The Supreme Court’s decision in Hobby Lobby is already reshaping the legal and political landscape, with civil rights groups seeking to limit the fallout from the ruling and conservative religious groups hoping to press for more and greater exemptions.
“Whenever there’s a move for anti-discrimination measures, it comes along with a question of whether institutions can refuse to comply based on religious beliefs,” said Louise Melling, deputy legal director at the American Civil Liberties Union. “I think Hobby Lobby will embolden people to think they have a stronger claim to exemption, but it’s up to the legislatures and the courts going forward.”
Two weeks ago, the Supreme Court backed companies like Hobby Lobby with religious owners who were seeking to avoid providing their employees with health insurance plans that cover contraception, as required by the Affordable Care Act.
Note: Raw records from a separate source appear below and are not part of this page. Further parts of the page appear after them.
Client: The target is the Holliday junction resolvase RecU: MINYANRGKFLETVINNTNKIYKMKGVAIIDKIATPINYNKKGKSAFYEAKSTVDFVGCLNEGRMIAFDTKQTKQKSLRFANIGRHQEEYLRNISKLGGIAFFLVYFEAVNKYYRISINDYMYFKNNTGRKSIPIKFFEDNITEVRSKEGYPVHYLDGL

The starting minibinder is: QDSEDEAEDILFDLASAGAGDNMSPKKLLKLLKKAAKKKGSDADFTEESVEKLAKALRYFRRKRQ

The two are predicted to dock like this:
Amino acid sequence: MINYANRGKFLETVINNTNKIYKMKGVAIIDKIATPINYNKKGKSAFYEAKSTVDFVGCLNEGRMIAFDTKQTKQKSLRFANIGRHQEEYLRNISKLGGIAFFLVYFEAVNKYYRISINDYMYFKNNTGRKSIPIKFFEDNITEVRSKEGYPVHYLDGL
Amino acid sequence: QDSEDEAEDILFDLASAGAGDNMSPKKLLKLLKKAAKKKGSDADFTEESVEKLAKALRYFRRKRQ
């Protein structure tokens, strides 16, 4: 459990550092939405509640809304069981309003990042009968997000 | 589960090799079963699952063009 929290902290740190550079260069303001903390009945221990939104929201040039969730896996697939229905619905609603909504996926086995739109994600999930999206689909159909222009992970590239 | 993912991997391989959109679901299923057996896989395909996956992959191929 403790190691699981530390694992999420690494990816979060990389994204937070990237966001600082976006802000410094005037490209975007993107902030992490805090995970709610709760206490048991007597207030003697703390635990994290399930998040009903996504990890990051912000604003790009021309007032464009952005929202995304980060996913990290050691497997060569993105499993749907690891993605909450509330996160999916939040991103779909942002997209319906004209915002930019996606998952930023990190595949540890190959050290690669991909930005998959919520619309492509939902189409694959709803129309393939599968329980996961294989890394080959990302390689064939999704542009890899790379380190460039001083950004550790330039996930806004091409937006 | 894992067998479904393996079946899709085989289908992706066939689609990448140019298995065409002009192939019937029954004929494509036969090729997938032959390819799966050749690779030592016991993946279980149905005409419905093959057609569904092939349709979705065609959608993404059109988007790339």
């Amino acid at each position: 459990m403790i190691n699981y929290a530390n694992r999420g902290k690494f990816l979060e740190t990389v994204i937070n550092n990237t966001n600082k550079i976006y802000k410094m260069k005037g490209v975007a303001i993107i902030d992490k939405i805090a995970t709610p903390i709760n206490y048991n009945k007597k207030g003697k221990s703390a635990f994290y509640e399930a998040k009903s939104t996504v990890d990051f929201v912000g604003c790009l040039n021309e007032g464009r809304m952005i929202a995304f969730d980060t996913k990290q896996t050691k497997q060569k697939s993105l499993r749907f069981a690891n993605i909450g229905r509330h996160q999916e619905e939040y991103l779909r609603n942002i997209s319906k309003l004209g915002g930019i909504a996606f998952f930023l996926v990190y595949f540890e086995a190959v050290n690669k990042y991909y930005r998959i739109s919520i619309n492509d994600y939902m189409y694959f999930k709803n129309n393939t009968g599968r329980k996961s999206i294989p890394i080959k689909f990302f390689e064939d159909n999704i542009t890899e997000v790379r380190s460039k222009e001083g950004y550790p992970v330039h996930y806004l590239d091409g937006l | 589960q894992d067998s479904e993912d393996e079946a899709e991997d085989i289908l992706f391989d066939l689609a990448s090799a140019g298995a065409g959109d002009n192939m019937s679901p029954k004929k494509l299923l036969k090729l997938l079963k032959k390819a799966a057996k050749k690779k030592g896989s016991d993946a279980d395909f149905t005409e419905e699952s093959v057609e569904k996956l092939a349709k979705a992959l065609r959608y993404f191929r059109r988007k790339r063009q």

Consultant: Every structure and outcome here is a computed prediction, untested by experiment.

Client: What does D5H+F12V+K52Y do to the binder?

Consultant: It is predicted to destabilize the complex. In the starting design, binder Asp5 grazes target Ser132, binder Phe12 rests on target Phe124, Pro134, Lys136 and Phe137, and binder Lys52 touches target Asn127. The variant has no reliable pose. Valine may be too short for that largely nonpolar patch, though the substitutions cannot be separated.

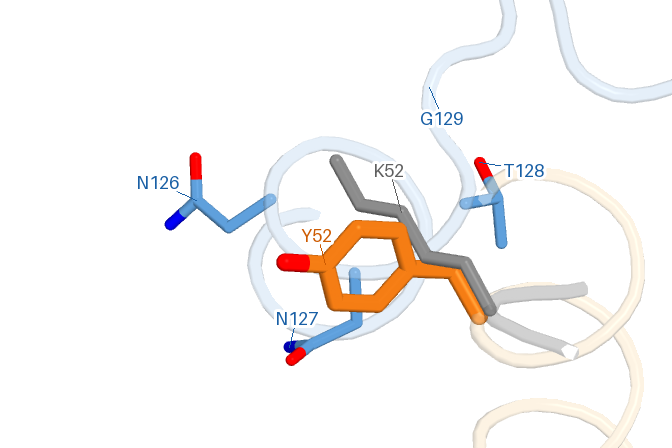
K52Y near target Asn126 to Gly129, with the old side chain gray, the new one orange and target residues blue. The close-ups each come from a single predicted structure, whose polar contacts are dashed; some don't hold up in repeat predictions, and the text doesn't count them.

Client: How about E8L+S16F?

Under the Religious Freedom Restoration Act, the high court ruled that the government had to accommodate the religious beliefs of “closely held” companies regarding contraception, a description that applies to potentially half the private sector employees in the United States.
The decision came down in the midst of a fierce argument already taking place over the appropriate breadth of religious exemptions from state and federal laws, with conservative lawmakers all over the country proposing measures that women’s and LGBT rights supporters claimed would sanction discrimination in the name of religion. Supporters of such laws will likely take the Hobby Lobby decision as a sign that the Supreme Court has their back.
The Hobby Lobby decision is already spurring changes.
Shortly after the decision, a group of faith leaders wrote President Barack Obama asking him to include a broad religious exemption in a forthcoming executive order barring anti-LGBT discrimination by federal contractors. LGBT rights groups soon withdrew their support for the Employment Non-Discrimination Act, which would have been the first federal law barring anti-LGBT discrimination in employment, because of fears of how its broad religious exemption could be applied after Hobby Lobby.
“This is a piece of legislation we have been working on for twenty years,” said Rea Carey, Director of the National Gay and Lesbian Task Force. “We started seeing how religious exemptions were being used across the country, that caused us to reconsider our position and now oppose the Employment Non-Discrimination Act.”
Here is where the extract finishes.